Nothing in the records should change; write them all out again.
----
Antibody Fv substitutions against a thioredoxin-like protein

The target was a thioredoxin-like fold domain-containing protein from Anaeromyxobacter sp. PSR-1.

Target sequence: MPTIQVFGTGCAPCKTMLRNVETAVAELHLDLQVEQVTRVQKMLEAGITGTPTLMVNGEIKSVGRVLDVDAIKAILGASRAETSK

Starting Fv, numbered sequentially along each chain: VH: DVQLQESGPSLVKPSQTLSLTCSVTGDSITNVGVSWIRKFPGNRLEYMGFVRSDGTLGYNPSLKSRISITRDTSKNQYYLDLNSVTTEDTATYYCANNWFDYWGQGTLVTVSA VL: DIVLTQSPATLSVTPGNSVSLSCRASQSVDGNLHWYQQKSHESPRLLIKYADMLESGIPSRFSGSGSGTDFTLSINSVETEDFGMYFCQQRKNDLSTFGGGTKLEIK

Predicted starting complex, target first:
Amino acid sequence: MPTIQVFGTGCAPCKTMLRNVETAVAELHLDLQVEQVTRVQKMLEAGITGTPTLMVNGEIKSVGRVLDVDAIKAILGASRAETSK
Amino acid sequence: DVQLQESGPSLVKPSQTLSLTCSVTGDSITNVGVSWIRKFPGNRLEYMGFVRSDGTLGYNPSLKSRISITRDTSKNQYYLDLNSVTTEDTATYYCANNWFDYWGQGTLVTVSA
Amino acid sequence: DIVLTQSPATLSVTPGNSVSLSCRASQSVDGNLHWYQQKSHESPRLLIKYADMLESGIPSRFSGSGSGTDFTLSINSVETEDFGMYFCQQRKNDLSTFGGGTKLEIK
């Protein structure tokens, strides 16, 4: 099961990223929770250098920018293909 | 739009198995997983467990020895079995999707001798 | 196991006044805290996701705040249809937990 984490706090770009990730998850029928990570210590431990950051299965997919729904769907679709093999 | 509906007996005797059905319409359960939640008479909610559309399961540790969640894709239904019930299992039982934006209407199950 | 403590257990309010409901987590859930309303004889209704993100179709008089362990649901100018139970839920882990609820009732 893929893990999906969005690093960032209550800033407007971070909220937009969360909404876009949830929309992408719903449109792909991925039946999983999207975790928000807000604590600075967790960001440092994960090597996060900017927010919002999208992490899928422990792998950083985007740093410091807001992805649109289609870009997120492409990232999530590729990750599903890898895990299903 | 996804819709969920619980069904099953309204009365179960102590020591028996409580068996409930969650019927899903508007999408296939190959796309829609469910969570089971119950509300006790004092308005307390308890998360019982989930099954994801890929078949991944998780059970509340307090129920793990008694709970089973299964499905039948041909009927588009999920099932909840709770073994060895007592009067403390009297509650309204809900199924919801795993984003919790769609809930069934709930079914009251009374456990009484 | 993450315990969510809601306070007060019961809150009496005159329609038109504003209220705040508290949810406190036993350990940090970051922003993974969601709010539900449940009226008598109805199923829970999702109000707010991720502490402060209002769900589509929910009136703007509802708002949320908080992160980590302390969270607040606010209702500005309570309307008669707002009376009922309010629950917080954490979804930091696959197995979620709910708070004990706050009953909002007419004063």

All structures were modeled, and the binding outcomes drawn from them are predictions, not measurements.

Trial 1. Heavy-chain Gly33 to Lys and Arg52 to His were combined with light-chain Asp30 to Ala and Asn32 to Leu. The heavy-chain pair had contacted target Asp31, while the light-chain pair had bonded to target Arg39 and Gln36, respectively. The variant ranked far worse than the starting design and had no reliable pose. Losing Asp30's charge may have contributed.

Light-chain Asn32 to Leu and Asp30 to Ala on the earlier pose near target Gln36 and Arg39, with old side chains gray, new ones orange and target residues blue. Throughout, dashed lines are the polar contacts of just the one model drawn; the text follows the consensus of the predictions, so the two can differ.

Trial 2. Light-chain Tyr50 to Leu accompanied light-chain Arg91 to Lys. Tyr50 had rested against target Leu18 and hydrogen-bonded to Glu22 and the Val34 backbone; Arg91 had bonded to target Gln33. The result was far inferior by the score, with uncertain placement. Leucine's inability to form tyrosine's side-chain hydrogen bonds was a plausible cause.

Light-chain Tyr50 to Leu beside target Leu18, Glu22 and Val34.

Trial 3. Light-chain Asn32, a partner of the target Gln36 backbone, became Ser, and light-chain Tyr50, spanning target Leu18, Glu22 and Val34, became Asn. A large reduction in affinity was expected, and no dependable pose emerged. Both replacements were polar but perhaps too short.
----
• [Task result]:
Antibody Fv substitutions against a thioredoxin-like protein

The target was a thioredoxin-like fold domain-containing protein from Anaeromyxobacter sp. PSR-1.

Target sequence: MPTIQVFGTGCAPCKTMLRNVETAVAELHLDLQVEQVTRVQKMLEAGITGTPTLMVNGEIKSVGRVLDVDAIKAILGASRAETSK

Starting Fv, numbered sequentially along each chain: VH: DVQLQESGPSLVKPSQTLSLTCSVTGDSITNVGVSWIRKFPGNRLEYMGFVRSDGTLGYNPSLKSRISITRDTSKNQYYLDLNSVTTEDTATYYCANNWFDYWGQGTLVTVSA VL: DIVLTQSPATLSVTPGNSVSLSCRASQSVDGNLHWYQQKSHESPRLLIKYADMLESGIPSRFSGSGSGTDFTLSINSVETEDFGMYFCQQRKNDLSTFGGGTKLEIK

Predicted starting complex, target first:
Amino acid sequence: MPTIQVFGTGCAPCKTMLRNVETAVAELHLDLQVEQVTRVQKMLEAGITGTPTLMVNGEIKSVGRVLDVDAIKAILGASRAETSK
Amino acid sequence: DVQLQESGPSLVKPSQTLSLTCSVTGDSITNVGVSWIRKFPGNRLEYMGFVRSDGTLGYNPSLKSRISITRDTSKNQYYLDLNSVTTEDTATYYCANNWFDYWGQGTLVTVSA
Amino acid sequence: DIVLTQSPATLSVTPGNSVSLSCRASQSVDGNLHWYQQKSHESPRLLIKYADMLESGIPSRFSGSGSGTDFTLSINSVETEDFGMYFCQQRKNDLSTFGGGTKLEIK
């Protein structure tokens, strides 16, 4: 099961990223929770250098920018293909 | 739009198995997983467990020895079995999707001798 | 196991006044805290996701705040249809937990 984490706090770009990730998850029928990570210590431990950051299965997919729904769907679709093999 | 509906007996005797059905319409359960939640008479909610559309399961540790969640894709239904019930299992039982934006209407199950 | 403590257990309010409901987590859930309303004889209704993100179709008089362990649901100018139970839920882990609820009732 893929893990999906969005690093960032209550800033407007971070909220937009969360909404876009949830929309992408719903449109792909991925039946999983999207975790928000807000604590600075967790960001440092994960090597996060900017927010919002999208992490899928422990792998950083985007740093410091807001992805649109289609870009997120492409990232999530590729990750599903890898895990299903 | 996804819709969920619980069904099953309204009365179960102590020591028996409580068996409930969650019927899903508007999408296939190959796309829609469910969570089971119950509300006790004092308005307390308890998360019982989930099954994801890929078949991944998780059970509340307090129920793990008694709970089973299964499905039948041909009927588009999920099932909840709770073994060895007592009067403390009297509650309204809900199924919801795993984003919790769609809930069934709930079914009251009374456990009484 | 993450315990969510809601306070007060019961809150009496005159329609038109504003209220705040508290949810406190036993350990940090970051922003993974969601709010539900449940009226008598109805199923829970999702109000707010991720502490402060209002769900589509929910009136703007509802708002949320908080992160980590302390969270607040606010209702500005309570309307008669707002009376009922309010629950917080954490979804930091696959197995979620709910708070004990706050009953909002007419004063």

All structures were modeled, and the binding outcomes drawn from them are predictions, not measurements.

Trial 1. Heavy-chain Gly33 to Lys and Arg52 to His were combined with light-chain Asp30 to Ala and Asn32 to Leu. The heavy-chain pair had contacted target Asp31, while the light-chain pair had bonded to target Arg39 and Gln36, respectively. The variant ranked far worse than the starting design and had no reliable pose. Losing Asp30's charge may have contributed.

Light-chain Asn32 to Leu and Asp30 to Ala on the earlier pose near target Gln36 and Arg39, with old side chains gray, new ones orange and target residues blue. Throughout, dashed lines are the polar contacts of just the one model drawn; the text follows the consensus of the predictions, so the two can differ.

Trial 2. Light-chain Tyr50 to Leu accompanied light-chain Arg91 to Lys. Tyr50 had rested against target Leu18 and hydrogen-bonded to Glu22 and the Val34 backbone; Arg91 had bonded to target Gln33. The result was far inferior by the score, with uncertain placement. Leucine's inability to form tyrosine's side-chain hydrogen bonds was a plausible cause.

Light-chain Tyr50 to Leu beside target Leu18, Glu22 and Val34.

Trial 3. Light-chain Asn32, a partner of the target Gln36 backbone, became Ser, and light-chain Tyr50, spanning target Leu18, Glu22 and Val34, became Asn. A large reduction in affinity was expected, and no dependable pose emerged. Both replacements were polar but perhaps too short.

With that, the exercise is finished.